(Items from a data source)
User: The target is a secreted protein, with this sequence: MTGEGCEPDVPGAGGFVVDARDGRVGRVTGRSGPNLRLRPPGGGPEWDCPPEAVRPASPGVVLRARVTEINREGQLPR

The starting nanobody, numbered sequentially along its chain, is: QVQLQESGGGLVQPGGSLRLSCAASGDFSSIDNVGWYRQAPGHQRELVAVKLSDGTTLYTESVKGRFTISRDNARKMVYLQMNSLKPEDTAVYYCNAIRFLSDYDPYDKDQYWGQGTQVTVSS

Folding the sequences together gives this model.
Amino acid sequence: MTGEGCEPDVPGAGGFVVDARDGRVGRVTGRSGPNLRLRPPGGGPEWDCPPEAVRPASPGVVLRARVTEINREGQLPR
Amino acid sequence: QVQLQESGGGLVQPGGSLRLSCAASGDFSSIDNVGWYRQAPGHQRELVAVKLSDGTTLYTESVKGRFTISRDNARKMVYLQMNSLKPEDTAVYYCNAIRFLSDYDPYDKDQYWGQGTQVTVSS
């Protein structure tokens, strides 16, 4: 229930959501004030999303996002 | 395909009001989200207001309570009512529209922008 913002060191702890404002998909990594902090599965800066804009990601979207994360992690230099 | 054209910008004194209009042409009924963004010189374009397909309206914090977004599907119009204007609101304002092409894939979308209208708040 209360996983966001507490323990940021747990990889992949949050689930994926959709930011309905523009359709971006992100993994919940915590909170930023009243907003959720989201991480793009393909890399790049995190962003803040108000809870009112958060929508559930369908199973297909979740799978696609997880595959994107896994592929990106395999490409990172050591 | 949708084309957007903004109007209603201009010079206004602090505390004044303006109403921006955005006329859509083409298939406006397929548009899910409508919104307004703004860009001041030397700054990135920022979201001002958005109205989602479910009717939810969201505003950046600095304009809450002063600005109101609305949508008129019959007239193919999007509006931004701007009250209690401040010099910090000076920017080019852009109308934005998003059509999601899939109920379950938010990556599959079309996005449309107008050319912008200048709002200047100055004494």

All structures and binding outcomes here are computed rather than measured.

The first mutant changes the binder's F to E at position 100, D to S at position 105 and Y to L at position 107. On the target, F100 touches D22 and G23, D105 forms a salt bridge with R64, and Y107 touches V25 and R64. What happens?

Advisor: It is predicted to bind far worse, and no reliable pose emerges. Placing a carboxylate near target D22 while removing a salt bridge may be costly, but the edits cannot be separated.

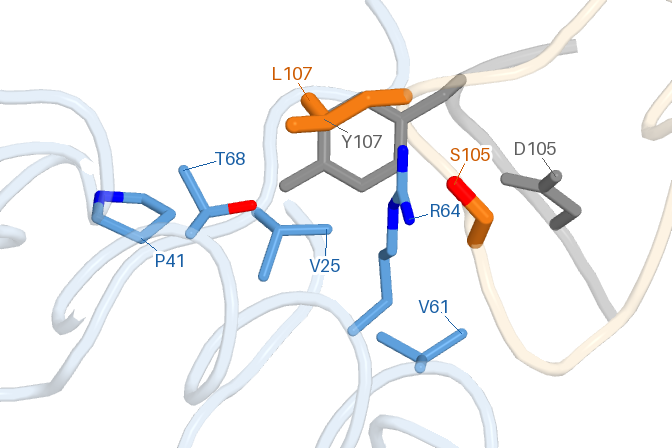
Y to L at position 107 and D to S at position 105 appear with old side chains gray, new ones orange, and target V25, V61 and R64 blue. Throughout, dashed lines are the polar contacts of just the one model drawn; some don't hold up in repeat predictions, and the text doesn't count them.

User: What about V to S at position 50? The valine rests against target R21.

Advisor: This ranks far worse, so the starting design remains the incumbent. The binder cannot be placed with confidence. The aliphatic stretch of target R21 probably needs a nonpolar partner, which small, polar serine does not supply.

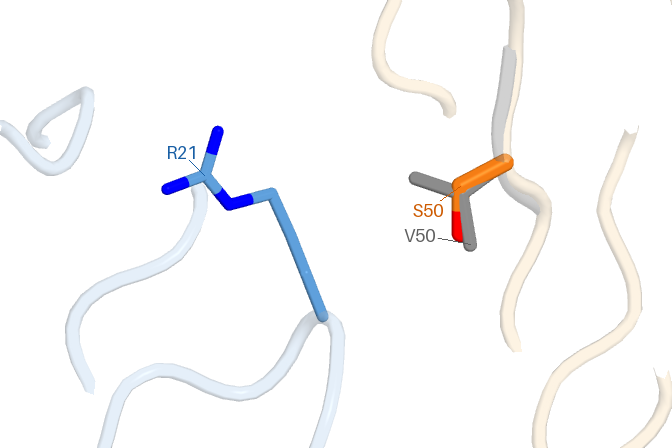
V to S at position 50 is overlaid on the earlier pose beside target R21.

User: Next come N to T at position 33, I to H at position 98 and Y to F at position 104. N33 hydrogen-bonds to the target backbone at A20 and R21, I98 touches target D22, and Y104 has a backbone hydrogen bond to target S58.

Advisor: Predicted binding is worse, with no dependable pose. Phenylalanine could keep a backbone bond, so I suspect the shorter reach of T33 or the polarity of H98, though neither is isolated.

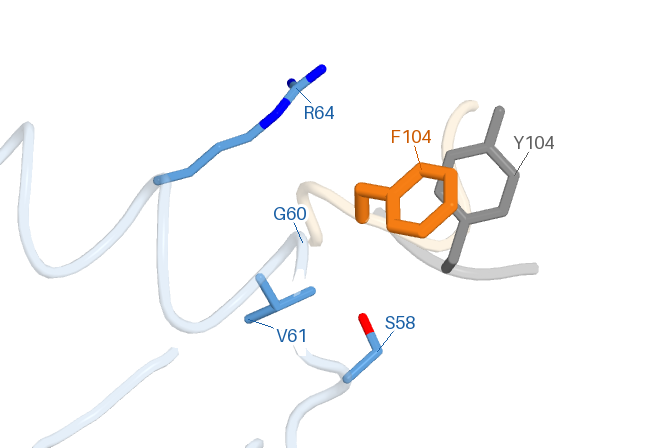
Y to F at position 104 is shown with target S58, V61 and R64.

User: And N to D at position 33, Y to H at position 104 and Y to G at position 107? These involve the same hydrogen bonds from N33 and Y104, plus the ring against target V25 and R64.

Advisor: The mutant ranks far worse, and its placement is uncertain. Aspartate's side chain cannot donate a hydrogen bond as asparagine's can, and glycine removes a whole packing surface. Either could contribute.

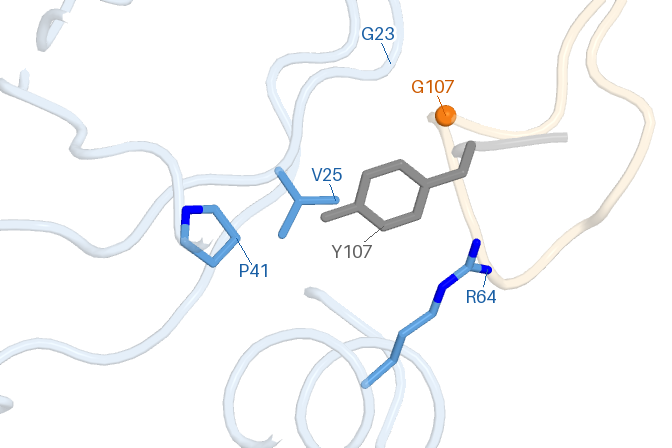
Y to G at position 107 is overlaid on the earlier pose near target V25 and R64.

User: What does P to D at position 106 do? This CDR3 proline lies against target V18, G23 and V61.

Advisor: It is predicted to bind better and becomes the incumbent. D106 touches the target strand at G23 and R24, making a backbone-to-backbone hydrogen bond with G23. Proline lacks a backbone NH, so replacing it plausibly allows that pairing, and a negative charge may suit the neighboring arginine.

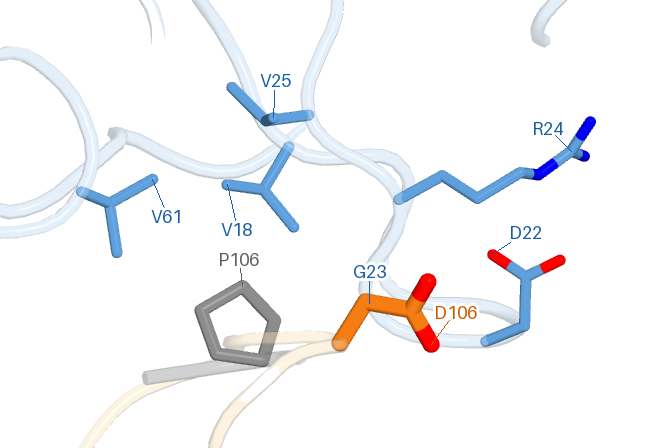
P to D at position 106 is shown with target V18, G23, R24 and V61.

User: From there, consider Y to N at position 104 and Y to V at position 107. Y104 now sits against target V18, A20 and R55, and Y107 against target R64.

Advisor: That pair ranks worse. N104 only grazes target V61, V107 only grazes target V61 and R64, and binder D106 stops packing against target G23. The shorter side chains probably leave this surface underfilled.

* _TASK DIRECTIONS_
Your copy must reproduce the entries above in full, without their pictures.

* _PROBLEM SOLUTION_
User: The target is a secreted protein, with this sequence: MTGEGCEPDVPGAGGFVVDARDGRVGRVTGRSGPNLRLRPPGGGPEWDCPPEAVRPASPGVVLRARVTEINREGQLPR

The starting nanobody, numbered sequentially along its chain, is: QVQLQESGGGLVQPGGSLRLSCAASGDFSSIDNVGWYRQAPGHQRELVAVKLSDGTTLYTESVKGRFTISRDNARKMVYLQMNSLKPEDTAVYYCNAIRFLSDYDPYDKDQYWGQGTQVTVSS

Folding the sequences together gives this model.
Amino acid sequence: MTGEGCEPDVPGAGGFVVDARDGRVGRVTGRSGPNLRLRPPGGGPEWDCPPEAVRPASPGVVLRARVTEINREGQLPR
Amino acid sequence: QVQLQESGGGLVQPGGSLRLSCAASGDFSSIDNVGWYRQAPGHQRELVAVKLSDGTTLYTESVKGRFTISRDNARKMVYLQMNSLKPEDTAVYYCNAIRFLSDYDPYDKDQYWGQGTQVTVSS
């Protein structure tokens, strides 16, 4: 229930959501004030999303996002 | 395909009001989200207001309570009512529209922008 913002060191702890404002998909990594902090599965800066804009990601979207994360992690230099 | 054209910008004194209009042409009924963004010189374009397909309206914090977004599907119009204007609101304002092409894939979308209208708040 209360996983966001507490323990940021747990990889992949949050689930994926959709930011309905523009359709971006992100993994919940915590909170930023009243907003959720989201991480793009393909890399790049995190962003803040108000809870009112958060929508559930369908199973297909979740799978696609997880595959994107896994592929990106395999490409990172050591 | 949708084309957007903004109007209603201009010079206004602090505390004044303006109403921006955005006329859509083409298939406006397929548009899910409508919104307004703004860009001041030397700054990135920022979201001002958005109205989602479910009717939810969201505003950046600095304009809450002063600005109101609305949508008129019959007239193919999007509006931004701007009250209690401040010099910090000076920017080019852009109308934005998003059509999601899939109920379950938010990556599959079309996005449309107008050319912008200048709002200047100055004494």

All structures and binding outcomes here are computed rather than measured.

The first mutant changes the binder's F to E at position 100, D to S at position 105 and Y to L at position 107. On the target, F100 touches D22 and G23, D105 forms a salt bridge with R64, and Y107 touches V25 and R64. What happens?

Advisor: It is predicted to bind far worse, and no reliable pose emerges. Placing a carboxylate near target D22 while removing a salt bridge may be costly, but the edits cannot be separated.

Y to L at position 107 and D to S at position 105 appear with old side chains gray, new ones orange, and target V25, V61 and R64 blue. Throughout, dashed lines are the polar contacts of just the one model drawn; some don't hold up in repeat predictions, and the text doesn't count them.

User: What about V to S at position 50? The valine rests against target R21.

Advisor: This ranks far worse, so the starting design remains the incumbent. The binder cannot be placed with confidence. The aliphatic stretch of target R21 probably needs a nonpolar partner, which small, polar serine does not supply.

V to S at position 50 is overlaid on the earlier pose beside target R21.

User: Next come N to T at position 33, I to H at position 98 and Y to F at position 104. N33 hydrogen-bonds to the target backbone at A20 and R21, I98 touches target D22, and Y104 has a backbone hydrogen bond to target S58.

Advisor: Predicted binding is worse, with no dependable pose. Phenylalanine could keep a backbone bond, so I suspect the shorter reach of T33 or the polarity of H98, though neither is isolated.

Y to F at position 104 is shown with target S58, V61 and R64.

User: And N to D at position 33, Y to H at position 104 and Y to G at position 107? These involve the same hydrogen bonds from N33 and Y104, plus the ring against target V25 and R64.

Advisor: The mutant ranks far worse, and its placement is uncertain. Aspartate's side chain cannot donate a hydrogen bond as asparagine's can, and glycine removes a whole packing surface. Either could contribute.

Y to G at position 107 is overlaid on the earlier pose near target V25 and R64.

User: What does P to D at position 106 do? This CDR3 proline lies against target V18, G23 and V61.

Advisor: It is predicted to bind better and becomes the incumbent. D106 touches the target strand at G23 and R24, making a backbone-to-backbone hydrogen bond with G23. Proline lacks a backbone NH, so replacing it plausibly allows that pairing, and a negative charge may suit the neighboring arginine.

P to D at position 106 is shown with target V18, G23, R24 and V61.

User: From there, consider Y to N at position 104 and Y to V at position 107. Y104 now sits against target V18, A20 and R55, and Y107 against target R64.

Advisor: That pair ranks worse. N104 only grazes target V61, V107 only grazes target V61 and R64, and binder D106 stops packing against target G23. The shorter side chains probably leave this surface underfilled.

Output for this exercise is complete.